在美国,政府进行土地管理的主要手段就是规划。美国的土地利用规划体系分为联邦、州和地方三个层次。各级土地利用规划均为法律所规定,它们是政府实施土地开发和管制的主要依据。美国的土地管理权主要属于地方,即市、郡(县)一级地方政府,而非联邦和各州。 [1]按照联邦宪法和法律的规定,联邦仅仅直接管理自己所有的土地。对于州以及州以下的地方所有的土地利用和管理,联邦政府并不直接介入,而是通过建立“超级基金”的方式来资助、刺激和引导地方土地的开发和利用,各个地方为了获取联邦资金的支持往往不得不服从于联邦政府的土地利用总体规划。
在美国,土地利用规划又被称作“非永久性宪法”,其内容往往极为详细,具有普遍的约束力。只有在两种情况下,政府才可以通过法定程序变更规划:一是制定和实施都市更新计划;另一种方法则是通过ULRUP程序对土地规划进行部分调整。都市更新计划的基本程序为:(1)由需要变更规划的土地所在的社区提出“都市更新计划”,然后将其递交市政府。市政府接到该计划之后,任命一个由7名各界人士组成的“独立委员会”,该委员会主要负责该“都市更新计划”的听证,但任期却并不与市政府的任期一致。另外,市政府对该委员会的任命必须得到议会的确认,该委员会的成员独立履行职权,无违法情形不能解职。(2)社区呈报的“都市更新计划”经独立委员会听证通过后,由市长审批。当然,市长在审批的时候,依然要听取各个方面的意见,特别是反对的意见。(3)“都市更新计划”通过市长审批后,将被送到议会,在经过听取意见并进行辩论后,由议会进行表决以决定是否批准该项计划。(4)如果通过这些程序以后,反对人士依然不同意该都市更新计划,那么他们可以向法院起诉,从而寻求最后的救济。本文,笔者重点介绍第二种方法,即ULURP的形成、发展、适用范围及其具体步骤。
二、统一土地利用审查程序的形成与发展
20世纪中期以前,纽约市在土地开发和管理过程中,基本是一种行政单一主导的模式。60年代纽约市政府为了实施“都市更新”计划曾试图大规模动用征收权,但由于黑人族群认为该项计划将剥夺其土地权利而进行了强有力地抵制。为缓解紧张的“官民”矛盾,1951年纽约曼哈顿区行政长官罗伯特·华格纳首次设立了12个社区规划顾问团,即后来的社区规划委员会。它的主要职责是就规划、预算、住宅等关系公民切身利益的事项向区行政长官提出建议。随后,其他区行政长官也设立了类似的组织。

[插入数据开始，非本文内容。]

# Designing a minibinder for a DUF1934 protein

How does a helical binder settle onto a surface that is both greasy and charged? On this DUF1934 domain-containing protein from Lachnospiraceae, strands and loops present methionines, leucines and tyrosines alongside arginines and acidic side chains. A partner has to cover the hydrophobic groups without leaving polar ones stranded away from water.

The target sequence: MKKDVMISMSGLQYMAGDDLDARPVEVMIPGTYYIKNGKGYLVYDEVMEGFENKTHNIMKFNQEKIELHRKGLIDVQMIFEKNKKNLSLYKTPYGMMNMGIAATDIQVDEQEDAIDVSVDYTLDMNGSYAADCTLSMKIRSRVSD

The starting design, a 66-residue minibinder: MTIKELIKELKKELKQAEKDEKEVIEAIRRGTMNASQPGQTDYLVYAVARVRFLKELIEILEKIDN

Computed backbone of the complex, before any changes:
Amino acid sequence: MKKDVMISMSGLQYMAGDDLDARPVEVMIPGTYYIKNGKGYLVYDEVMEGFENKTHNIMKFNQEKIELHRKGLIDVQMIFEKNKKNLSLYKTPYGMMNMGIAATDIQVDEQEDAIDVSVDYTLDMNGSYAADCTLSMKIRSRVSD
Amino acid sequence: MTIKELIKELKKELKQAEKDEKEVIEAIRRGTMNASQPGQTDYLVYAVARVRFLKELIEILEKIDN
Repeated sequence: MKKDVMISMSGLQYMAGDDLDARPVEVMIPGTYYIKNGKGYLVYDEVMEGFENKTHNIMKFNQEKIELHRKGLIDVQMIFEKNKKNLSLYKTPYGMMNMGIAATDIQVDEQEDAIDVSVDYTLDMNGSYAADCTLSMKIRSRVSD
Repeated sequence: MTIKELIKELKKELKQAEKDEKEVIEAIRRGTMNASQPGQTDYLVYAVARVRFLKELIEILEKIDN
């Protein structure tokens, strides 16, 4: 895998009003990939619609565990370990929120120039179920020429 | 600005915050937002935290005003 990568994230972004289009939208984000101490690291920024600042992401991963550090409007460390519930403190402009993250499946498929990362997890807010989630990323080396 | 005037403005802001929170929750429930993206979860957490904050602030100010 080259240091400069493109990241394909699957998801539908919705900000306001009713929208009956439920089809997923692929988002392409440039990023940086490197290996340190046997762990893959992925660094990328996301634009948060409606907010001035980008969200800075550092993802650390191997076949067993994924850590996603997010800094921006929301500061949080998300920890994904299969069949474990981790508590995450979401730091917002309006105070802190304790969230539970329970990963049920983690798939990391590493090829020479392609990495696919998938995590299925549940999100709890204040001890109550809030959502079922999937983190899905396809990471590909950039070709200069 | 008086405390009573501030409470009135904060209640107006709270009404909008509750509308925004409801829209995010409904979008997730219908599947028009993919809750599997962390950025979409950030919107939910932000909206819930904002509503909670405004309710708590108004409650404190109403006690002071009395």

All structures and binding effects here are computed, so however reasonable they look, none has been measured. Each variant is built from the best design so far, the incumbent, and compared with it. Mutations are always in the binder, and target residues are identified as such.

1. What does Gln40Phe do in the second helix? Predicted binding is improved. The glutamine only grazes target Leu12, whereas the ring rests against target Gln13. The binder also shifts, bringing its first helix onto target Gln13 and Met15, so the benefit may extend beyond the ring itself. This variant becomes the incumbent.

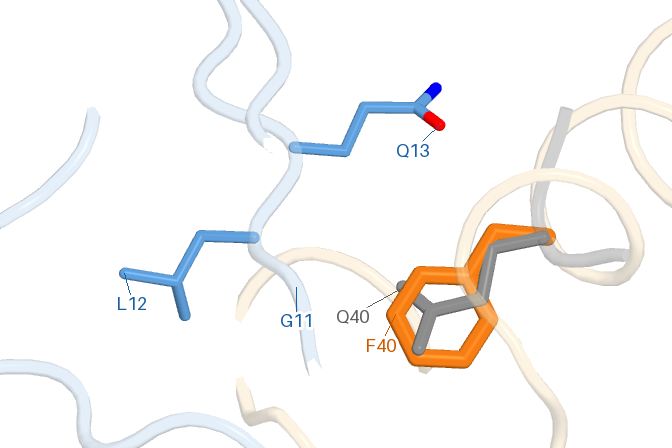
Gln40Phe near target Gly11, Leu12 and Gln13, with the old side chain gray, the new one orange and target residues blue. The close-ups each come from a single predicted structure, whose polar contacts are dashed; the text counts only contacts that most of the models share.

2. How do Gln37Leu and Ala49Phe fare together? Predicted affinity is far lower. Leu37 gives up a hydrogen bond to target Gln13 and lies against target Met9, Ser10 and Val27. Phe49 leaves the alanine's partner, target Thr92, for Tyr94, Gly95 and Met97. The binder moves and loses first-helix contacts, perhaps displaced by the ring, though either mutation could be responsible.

其后依据1963年《城市宪章》的规定,1968年纽约市被划分为62个社区,而且社区委员会作为“政府决策顾问”的角色也得以法定化。每个委员会都有职责就“任何关于本社区的发展或福利事项”向城市规划委员会提出建议。在20世纪60年代后期,社区参与达到一个高峰期,部分原因是由于像“文明城市”这样的联邦项目需要社区参与。1968年,《地方法规39》撤销了城市宪章中“有关社区委员会”的条款并对其重新做出规定。这部法规详细规定了社区委员会的组成和权力。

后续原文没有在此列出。